Hawaiian Sweet and Sour Meatballs Recipe

Versatile: his sweet and sour meatball recipe is perfect for any occasion! It’s so versatile—you can whip it up for a quick and easy dinner or serve it as a tasty appetizer at your next party.

Amazing Sauce: The sauce is absolutely incredible! You can drizzle it over jasmine rice or noodles for a satisfying weeknight meal the whole family will enjoy. 

Easy Recipe: The best part? This recipe is a breeze to make. You only need a few veggies, some pineapple, and the sauce. It’ll take you just 10 minutes to get everything ready to go in your slow cooker. 

🎉 Want to have a meatball party? Be sure to check out my other crockpot meatball recipes: Buffalo Air Fryer Turkey MeatballsEggplant and Beef MeatballsEasy BBQ MeatballsMeatballs and Gravy, Cheesy Baked Parmesan Meatballs, and 35+ Easy Appetizer Meatballs Ideas For A Party

Ingredients Need For This Easy Recipe

(Note: for a complete list of ingredients and measurements, be sure to print the recipe card below)

ingredients for sweet and sour meatballs recipe: teriyaki sauce, yellow, and red bell pepper, bbq sauce, onion, cornstarch

Frozen meatballs: I like to use Kirkland frozen ground beef meatballs; however, any other brand you like will work great. Even better, whip up a big batch of homemade meatballs, then freeze them until you are ready to use them in a recipe like these sweet & sour meatballs.

Veggies: To keep with the Hawaiian theme, choose tropical-colored bell peppers. You can use red bell pepper, orange bell pepper, or yellow bell pepper. For the onion, I suggest using a sweet onion like Vidalia.

Fruit: You can use a fresh pineapple; however, I used a can of chunked pineapple to make it easy and quick. Drain off the juice and save it for later. 

Sauce:  This sweet and sour sauce recipe combines your favorite sweet bbq sauce and a splash of teriyaki sauce. 

Thickener:  After the meatballs are done cooking, we will use cornstarch and the reserved pineapple juice to make a thickener for the sauce. 

How To Make This Recipe

(Note* For complete detailed instructions, be sure to print the recipe card at the end of this post)

1 Prepare the vegetables: Slice the bell peppers into even square bite-size pieces. Peel the onion and cut it into bite-size squares.

2. Drain the pineapple juice into a jar or small container with a tight-fitting lid. Place it in the refrigerator for later use.
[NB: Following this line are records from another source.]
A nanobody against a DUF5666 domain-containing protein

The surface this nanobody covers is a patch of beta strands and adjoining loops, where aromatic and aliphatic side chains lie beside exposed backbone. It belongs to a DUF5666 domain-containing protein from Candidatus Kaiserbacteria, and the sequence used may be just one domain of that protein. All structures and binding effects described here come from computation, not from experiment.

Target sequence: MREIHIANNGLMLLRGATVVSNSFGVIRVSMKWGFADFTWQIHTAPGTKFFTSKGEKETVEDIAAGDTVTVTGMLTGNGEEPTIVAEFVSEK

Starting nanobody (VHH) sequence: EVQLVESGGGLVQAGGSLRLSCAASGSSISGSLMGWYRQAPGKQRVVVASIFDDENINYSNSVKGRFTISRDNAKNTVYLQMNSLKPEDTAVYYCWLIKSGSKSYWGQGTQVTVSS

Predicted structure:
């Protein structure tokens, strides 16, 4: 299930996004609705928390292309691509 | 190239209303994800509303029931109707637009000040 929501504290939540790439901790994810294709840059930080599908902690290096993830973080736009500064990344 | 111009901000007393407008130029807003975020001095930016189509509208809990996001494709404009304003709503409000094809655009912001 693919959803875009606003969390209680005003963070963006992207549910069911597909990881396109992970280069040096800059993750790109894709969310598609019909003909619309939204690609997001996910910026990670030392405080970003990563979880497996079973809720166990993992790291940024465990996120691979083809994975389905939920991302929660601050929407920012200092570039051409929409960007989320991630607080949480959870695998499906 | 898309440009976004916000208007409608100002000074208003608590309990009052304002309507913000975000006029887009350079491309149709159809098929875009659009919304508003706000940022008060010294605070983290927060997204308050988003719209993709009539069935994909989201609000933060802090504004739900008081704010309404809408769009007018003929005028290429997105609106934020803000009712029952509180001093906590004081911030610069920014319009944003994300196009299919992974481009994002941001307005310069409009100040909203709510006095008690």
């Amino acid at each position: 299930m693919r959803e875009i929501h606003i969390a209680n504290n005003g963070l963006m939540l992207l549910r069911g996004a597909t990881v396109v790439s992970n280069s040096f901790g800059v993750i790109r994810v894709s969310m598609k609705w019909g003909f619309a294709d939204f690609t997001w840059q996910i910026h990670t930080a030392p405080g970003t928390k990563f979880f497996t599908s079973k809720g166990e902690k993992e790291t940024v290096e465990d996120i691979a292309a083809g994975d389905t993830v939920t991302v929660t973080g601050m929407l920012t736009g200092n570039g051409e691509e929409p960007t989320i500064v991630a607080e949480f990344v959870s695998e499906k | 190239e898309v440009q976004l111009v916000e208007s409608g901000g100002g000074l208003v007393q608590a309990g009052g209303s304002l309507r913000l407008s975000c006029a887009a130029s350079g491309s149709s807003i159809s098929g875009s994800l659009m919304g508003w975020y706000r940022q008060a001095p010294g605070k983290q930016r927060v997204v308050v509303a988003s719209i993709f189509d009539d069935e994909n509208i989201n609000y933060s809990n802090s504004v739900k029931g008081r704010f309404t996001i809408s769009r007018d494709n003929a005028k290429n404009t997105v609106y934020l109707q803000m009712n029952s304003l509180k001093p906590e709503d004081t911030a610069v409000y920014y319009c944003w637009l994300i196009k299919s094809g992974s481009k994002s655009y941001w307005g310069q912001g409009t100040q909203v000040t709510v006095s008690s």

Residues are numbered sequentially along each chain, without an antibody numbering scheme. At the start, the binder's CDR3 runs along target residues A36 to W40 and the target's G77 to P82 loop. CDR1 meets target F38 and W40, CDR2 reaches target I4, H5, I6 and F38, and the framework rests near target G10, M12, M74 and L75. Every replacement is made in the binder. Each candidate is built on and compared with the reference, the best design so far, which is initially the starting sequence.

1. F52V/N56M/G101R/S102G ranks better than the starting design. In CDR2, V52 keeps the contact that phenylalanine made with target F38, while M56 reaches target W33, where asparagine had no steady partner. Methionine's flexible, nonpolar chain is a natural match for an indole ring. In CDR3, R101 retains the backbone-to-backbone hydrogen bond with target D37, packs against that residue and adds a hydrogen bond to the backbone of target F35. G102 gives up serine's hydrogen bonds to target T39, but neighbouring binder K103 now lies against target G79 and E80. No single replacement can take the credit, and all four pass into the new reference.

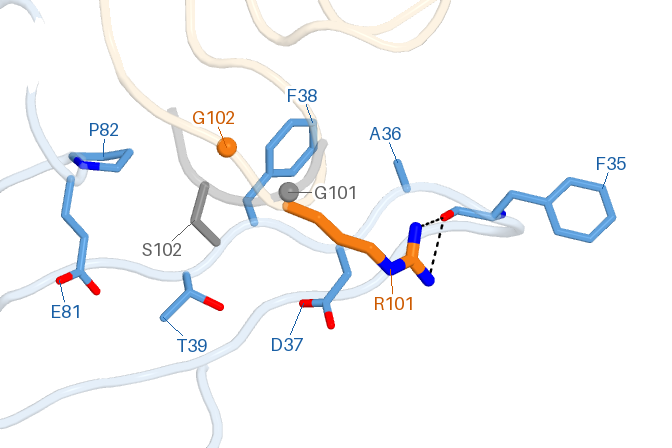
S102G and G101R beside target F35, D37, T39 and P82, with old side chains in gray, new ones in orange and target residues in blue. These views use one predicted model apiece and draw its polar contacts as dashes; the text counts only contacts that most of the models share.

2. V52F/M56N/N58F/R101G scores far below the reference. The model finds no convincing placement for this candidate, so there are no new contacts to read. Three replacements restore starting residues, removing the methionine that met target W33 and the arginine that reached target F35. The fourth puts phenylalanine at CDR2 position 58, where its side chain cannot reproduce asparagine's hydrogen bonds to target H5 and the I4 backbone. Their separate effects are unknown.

3. In a large bowl, combine the bell peppers, onion, pineapple chunks, teriyaki sauce, and BBQ sauce. Stir well to combine all the ingredients.
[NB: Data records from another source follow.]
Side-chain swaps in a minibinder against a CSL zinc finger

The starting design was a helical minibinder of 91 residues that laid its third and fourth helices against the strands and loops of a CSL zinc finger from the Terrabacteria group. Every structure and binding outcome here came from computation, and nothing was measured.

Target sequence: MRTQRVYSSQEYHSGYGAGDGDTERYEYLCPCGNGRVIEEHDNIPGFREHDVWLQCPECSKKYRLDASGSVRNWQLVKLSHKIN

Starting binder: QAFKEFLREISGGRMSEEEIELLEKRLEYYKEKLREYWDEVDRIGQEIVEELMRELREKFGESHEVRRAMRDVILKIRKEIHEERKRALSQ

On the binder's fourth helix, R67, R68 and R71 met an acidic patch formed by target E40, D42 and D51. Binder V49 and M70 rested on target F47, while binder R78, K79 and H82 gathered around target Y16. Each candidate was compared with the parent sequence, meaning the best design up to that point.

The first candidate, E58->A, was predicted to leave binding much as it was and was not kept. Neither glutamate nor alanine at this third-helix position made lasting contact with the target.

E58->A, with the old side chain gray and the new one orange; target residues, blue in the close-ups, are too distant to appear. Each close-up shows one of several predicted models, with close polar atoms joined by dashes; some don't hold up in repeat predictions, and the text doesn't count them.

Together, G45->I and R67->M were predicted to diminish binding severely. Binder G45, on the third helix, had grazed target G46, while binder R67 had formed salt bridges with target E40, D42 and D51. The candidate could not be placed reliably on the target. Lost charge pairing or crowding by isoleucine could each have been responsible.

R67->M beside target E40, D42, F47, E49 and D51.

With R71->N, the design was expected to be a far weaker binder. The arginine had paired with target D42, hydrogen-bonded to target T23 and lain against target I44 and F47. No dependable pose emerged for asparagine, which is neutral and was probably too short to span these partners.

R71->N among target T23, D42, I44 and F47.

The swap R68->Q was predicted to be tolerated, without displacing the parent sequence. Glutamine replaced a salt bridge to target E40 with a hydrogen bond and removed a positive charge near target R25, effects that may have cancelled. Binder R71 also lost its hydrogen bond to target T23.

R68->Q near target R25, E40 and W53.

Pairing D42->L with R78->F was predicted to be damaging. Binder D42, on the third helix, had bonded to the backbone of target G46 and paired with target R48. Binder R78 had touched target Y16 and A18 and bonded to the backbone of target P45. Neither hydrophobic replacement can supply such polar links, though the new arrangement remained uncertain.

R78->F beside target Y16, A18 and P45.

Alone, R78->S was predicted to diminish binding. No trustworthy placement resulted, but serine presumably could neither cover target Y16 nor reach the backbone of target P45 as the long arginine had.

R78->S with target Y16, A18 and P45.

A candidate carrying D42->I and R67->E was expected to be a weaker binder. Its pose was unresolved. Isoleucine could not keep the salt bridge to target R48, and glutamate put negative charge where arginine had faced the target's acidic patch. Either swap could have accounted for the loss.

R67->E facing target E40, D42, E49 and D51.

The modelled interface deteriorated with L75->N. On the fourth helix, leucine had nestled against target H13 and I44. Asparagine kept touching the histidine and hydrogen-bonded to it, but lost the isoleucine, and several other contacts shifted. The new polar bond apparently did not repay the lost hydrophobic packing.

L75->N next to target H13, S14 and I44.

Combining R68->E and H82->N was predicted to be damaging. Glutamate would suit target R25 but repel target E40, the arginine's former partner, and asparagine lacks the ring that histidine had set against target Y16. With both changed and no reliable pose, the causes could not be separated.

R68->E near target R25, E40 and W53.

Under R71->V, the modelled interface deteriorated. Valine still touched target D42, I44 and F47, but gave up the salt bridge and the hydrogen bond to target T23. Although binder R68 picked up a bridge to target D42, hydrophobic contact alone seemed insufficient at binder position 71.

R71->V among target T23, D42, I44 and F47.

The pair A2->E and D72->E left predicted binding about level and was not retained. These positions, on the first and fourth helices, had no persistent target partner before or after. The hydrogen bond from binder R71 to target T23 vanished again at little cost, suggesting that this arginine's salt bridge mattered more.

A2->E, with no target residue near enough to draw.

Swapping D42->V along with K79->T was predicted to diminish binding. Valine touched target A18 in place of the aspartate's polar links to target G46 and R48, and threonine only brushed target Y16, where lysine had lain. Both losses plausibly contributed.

pineapple, peppers, onions in a bowl mixed with sauce

4. Place the frozen meatballs into the slow cooker.

5. Pour the mixed vegetables, fruit, and sauce over the meatballs. Stir well to coat the meatballs.

sweet and sour meatballs in a slow cooker

6. Place the lid on the slow cooker and set the cooking temperature on high. Cook for 4 hours.

7. Thirty minutes before the cooking time is complete, mix 2/3 cup of reserved pineapple juice with the cornstarch in a jar. Srew on a tight-fitting lid. Shake well to form a smooth slurry.

8. Pour the slurry mixture over the sweet and sour meatballs. Stir the sauce with a large spoon to incorporate the cornstarch slurry. Place the lid back on the slow cooker and continue to cook on high for 30 minutes. The sauce will thicken during this time.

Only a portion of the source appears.